## Material for this exercise:
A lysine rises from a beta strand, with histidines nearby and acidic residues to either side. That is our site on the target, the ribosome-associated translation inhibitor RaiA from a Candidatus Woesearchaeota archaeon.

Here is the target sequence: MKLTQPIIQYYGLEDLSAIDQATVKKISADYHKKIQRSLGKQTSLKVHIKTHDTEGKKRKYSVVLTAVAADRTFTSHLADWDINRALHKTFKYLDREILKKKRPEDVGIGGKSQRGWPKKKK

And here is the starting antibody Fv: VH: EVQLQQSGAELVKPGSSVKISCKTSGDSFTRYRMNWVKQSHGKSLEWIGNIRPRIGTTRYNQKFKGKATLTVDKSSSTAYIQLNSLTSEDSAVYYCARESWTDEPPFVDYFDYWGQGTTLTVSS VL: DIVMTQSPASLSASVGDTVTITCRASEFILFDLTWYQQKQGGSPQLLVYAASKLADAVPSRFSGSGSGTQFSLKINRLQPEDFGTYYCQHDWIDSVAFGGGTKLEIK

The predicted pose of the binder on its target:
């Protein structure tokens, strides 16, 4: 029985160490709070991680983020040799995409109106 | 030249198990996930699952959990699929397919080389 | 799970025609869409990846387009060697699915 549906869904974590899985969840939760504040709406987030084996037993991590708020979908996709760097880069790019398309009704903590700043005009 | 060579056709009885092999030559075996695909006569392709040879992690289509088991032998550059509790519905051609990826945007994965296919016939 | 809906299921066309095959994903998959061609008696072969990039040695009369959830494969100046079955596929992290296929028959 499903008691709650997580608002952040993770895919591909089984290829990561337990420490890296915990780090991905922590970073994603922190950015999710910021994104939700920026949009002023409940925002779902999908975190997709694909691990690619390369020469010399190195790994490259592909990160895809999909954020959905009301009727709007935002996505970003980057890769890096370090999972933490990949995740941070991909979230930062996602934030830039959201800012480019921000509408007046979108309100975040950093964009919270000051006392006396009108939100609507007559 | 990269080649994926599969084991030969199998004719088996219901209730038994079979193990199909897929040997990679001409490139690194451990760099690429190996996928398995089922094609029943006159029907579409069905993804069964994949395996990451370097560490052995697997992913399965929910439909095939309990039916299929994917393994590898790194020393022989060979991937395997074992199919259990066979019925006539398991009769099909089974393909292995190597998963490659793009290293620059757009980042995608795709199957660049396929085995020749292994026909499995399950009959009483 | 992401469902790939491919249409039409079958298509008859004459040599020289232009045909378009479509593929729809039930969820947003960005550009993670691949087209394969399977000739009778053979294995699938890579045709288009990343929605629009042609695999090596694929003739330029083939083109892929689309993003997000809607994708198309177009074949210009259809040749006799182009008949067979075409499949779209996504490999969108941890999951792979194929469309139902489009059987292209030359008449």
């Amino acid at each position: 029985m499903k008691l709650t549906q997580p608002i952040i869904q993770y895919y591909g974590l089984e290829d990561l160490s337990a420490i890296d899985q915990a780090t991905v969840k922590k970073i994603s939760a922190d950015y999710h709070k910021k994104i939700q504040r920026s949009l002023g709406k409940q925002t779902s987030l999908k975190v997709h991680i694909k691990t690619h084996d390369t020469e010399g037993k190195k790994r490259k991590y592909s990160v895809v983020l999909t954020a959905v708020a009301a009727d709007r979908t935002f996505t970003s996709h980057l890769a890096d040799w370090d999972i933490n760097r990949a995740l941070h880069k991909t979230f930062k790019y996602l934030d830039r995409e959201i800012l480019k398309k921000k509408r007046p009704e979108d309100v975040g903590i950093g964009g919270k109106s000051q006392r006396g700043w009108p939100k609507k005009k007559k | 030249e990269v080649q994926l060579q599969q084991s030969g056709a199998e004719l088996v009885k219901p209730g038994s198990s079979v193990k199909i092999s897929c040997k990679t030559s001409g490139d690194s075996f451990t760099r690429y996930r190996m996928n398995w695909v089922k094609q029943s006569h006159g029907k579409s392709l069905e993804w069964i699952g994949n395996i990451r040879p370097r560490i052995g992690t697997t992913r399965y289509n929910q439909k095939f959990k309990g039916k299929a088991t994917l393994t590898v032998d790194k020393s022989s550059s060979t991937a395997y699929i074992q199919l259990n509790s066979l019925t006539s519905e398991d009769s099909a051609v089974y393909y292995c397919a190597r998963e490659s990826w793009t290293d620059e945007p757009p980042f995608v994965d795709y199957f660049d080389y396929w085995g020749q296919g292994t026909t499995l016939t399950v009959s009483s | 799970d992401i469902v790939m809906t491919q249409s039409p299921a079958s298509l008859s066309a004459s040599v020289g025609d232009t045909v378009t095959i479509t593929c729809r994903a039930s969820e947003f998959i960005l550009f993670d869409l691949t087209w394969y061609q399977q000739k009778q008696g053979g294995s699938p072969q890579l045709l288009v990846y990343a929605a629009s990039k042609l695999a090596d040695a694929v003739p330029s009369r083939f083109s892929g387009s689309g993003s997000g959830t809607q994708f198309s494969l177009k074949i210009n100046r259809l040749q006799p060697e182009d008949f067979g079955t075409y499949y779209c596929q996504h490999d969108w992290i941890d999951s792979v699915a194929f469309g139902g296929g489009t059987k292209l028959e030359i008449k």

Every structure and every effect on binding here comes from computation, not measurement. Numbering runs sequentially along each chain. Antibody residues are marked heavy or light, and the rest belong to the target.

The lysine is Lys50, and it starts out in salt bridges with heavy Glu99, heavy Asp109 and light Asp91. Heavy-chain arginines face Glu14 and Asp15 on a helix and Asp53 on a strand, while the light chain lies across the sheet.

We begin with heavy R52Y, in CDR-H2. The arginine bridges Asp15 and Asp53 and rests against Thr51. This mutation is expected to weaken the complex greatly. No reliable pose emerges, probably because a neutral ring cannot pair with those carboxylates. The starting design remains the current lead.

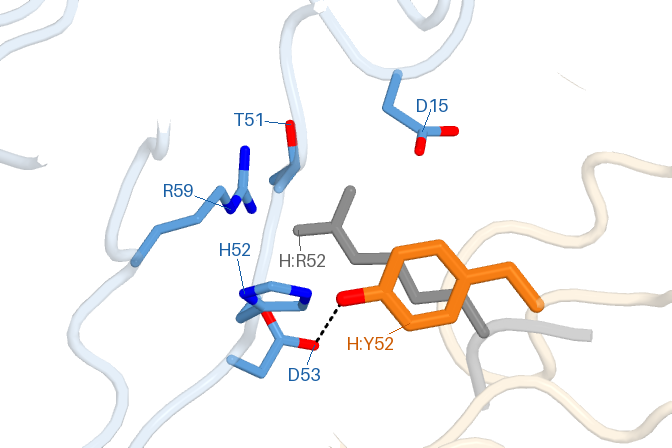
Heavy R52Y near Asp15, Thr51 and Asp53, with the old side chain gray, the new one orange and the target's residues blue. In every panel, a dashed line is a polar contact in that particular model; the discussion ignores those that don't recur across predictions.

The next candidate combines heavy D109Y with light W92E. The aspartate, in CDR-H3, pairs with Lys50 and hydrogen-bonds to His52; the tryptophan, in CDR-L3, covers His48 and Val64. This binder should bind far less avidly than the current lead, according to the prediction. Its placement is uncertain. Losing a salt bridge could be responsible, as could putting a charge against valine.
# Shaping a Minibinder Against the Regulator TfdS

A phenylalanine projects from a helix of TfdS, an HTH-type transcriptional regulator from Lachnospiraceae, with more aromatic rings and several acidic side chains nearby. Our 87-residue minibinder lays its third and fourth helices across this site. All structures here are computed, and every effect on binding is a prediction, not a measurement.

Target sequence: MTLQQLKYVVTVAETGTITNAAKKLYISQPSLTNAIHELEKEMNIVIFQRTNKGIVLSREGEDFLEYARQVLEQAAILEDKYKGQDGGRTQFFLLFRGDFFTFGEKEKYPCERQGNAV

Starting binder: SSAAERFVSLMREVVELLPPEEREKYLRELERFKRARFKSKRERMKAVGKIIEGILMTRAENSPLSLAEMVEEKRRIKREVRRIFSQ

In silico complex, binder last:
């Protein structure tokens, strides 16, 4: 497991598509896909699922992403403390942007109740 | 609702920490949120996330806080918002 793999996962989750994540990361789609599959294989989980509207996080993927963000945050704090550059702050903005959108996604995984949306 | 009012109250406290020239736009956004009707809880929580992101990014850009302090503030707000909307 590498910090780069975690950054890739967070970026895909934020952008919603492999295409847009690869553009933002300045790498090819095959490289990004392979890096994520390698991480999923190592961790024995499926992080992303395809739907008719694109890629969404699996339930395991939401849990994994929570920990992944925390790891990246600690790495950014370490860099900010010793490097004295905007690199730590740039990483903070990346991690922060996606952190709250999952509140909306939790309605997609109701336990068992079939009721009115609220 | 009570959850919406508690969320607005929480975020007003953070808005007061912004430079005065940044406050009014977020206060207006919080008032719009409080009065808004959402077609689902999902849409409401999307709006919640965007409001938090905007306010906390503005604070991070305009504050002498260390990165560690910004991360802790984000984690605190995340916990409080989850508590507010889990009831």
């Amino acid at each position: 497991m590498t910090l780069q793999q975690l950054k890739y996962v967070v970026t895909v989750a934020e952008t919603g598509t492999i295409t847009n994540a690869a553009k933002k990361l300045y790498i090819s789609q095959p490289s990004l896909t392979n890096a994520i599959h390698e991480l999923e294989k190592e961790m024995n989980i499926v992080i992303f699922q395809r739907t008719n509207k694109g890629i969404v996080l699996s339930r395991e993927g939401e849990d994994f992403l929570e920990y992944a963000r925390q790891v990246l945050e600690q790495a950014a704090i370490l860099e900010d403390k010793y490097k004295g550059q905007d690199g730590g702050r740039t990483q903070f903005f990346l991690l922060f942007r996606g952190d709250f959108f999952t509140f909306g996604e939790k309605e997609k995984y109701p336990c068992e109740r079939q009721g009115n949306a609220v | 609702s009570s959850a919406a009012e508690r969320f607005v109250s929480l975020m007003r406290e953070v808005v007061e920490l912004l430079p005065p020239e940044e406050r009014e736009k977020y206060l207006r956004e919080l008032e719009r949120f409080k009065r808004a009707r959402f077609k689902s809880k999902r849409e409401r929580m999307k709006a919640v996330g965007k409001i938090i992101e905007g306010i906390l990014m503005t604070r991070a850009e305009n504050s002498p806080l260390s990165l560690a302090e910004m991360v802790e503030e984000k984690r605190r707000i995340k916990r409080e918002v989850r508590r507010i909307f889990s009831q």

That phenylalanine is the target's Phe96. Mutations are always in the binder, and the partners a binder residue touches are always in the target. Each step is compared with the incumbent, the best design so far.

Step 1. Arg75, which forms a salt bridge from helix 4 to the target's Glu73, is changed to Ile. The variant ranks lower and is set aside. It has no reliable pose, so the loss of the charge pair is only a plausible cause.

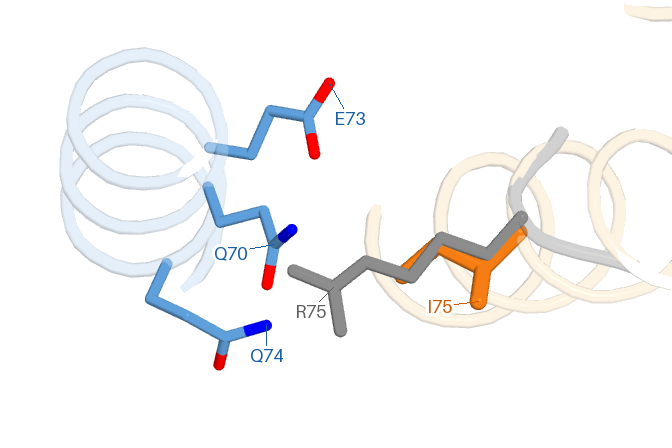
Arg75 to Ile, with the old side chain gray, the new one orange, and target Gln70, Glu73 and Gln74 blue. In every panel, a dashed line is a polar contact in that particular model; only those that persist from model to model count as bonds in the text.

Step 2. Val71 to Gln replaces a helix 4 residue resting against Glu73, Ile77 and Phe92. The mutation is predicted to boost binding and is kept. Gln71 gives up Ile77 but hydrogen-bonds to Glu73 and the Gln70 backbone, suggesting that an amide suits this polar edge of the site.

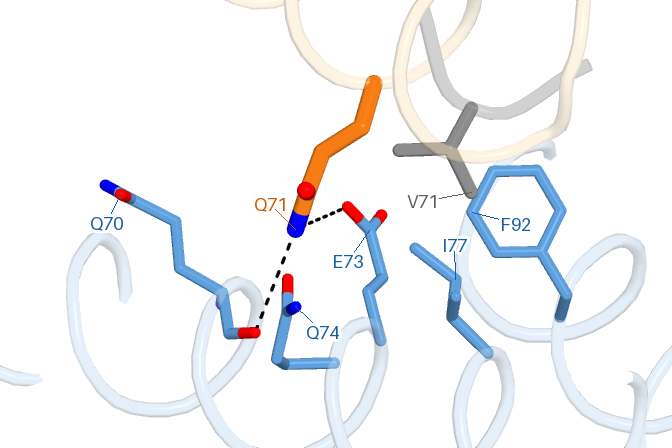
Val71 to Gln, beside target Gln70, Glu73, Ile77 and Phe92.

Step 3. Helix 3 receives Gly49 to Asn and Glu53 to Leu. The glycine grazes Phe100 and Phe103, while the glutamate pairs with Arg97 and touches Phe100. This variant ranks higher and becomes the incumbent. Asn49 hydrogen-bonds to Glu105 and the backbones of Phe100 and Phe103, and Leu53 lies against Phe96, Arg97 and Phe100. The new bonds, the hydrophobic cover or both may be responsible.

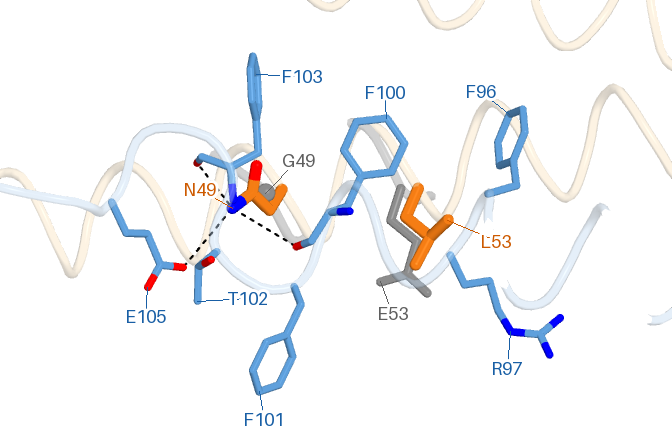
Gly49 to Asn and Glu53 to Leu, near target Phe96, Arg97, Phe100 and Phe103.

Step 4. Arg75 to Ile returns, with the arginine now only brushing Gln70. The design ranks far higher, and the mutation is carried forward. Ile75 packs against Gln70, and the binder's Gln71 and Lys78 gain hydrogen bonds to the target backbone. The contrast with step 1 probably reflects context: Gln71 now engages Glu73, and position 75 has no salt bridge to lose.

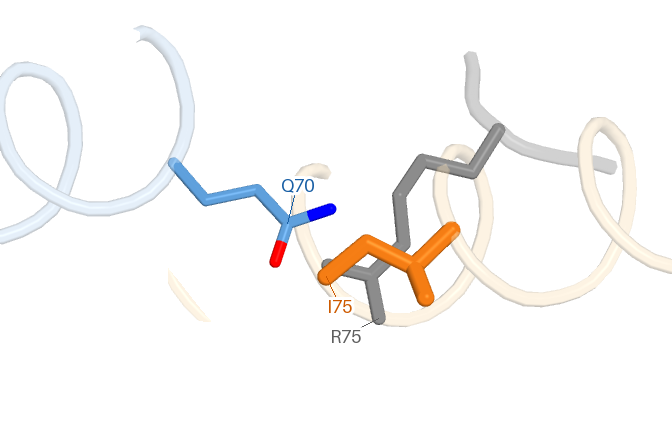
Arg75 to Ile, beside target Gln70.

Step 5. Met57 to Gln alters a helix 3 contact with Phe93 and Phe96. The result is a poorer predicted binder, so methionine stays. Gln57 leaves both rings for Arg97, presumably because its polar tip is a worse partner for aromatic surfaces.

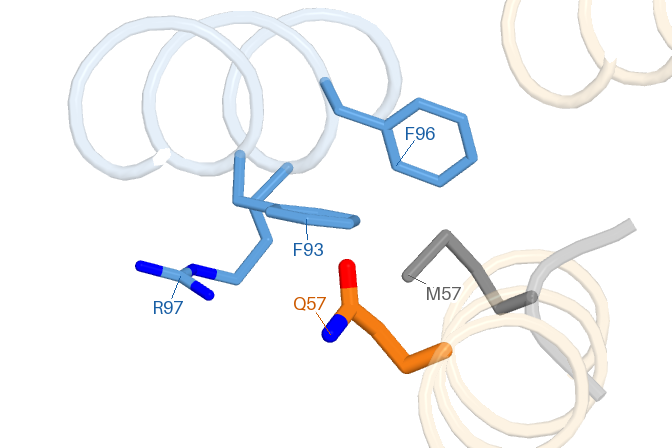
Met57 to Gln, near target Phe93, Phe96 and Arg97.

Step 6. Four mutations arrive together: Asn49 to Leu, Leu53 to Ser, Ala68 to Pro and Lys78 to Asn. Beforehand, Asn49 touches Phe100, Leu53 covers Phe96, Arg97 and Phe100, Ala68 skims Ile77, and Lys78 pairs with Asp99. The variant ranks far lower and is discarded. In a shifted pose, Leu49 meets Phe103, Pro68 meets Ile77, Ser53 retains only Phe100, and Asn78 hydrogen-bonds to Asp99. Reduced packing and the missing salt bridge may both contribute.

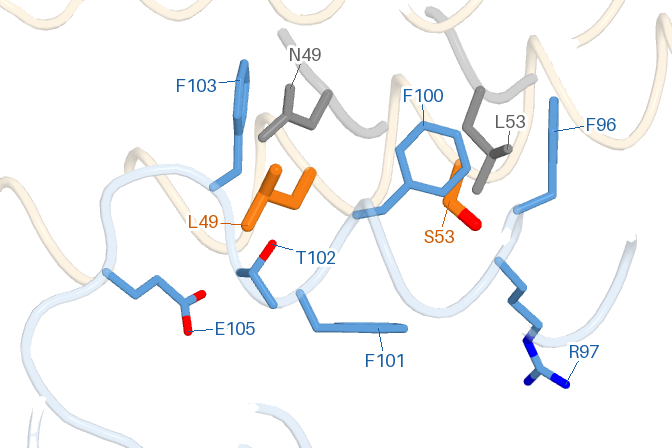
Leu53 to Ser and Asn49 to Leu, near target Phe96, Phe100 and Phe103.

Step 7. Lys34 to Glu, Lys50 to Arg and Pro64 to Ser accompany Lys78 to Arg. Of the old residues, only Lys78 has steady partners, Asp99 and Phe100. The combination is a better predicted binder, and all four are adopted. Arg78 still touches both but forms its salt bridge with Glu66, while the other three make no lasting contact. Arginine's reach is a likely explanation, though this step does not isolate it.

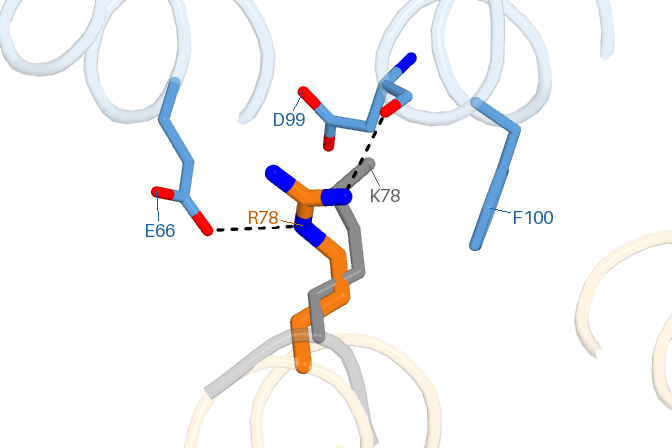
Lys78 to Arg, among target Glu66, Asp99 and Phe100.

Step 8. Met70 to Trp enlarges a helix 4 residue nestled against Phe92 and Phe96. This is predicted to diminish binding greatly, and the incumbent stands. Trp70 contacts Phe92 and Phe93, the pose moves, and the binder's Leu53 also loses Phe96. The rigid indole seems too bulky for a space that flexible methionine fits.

## Problem to work on:
Please repeat the lines above exactly, beginning with the line that contains "Lys78 to Arg, among" and ending with the final one.

## Result for this exercise:
Lys78 to Arg, among target Glu66, Asp99 and Phe100.

Step 8. Met70 to Trp enlarges a helix 4 residue nestled against Phe92 and Phe96. This is predicted to diminish binding greatly, and the incumbent stands. Trp70 contacts Phe92 and Phe93, the pose moves, and the binder's Leu53 also loses Phe96. The rigid indole seems too bulky for a space that flexible methionine fits.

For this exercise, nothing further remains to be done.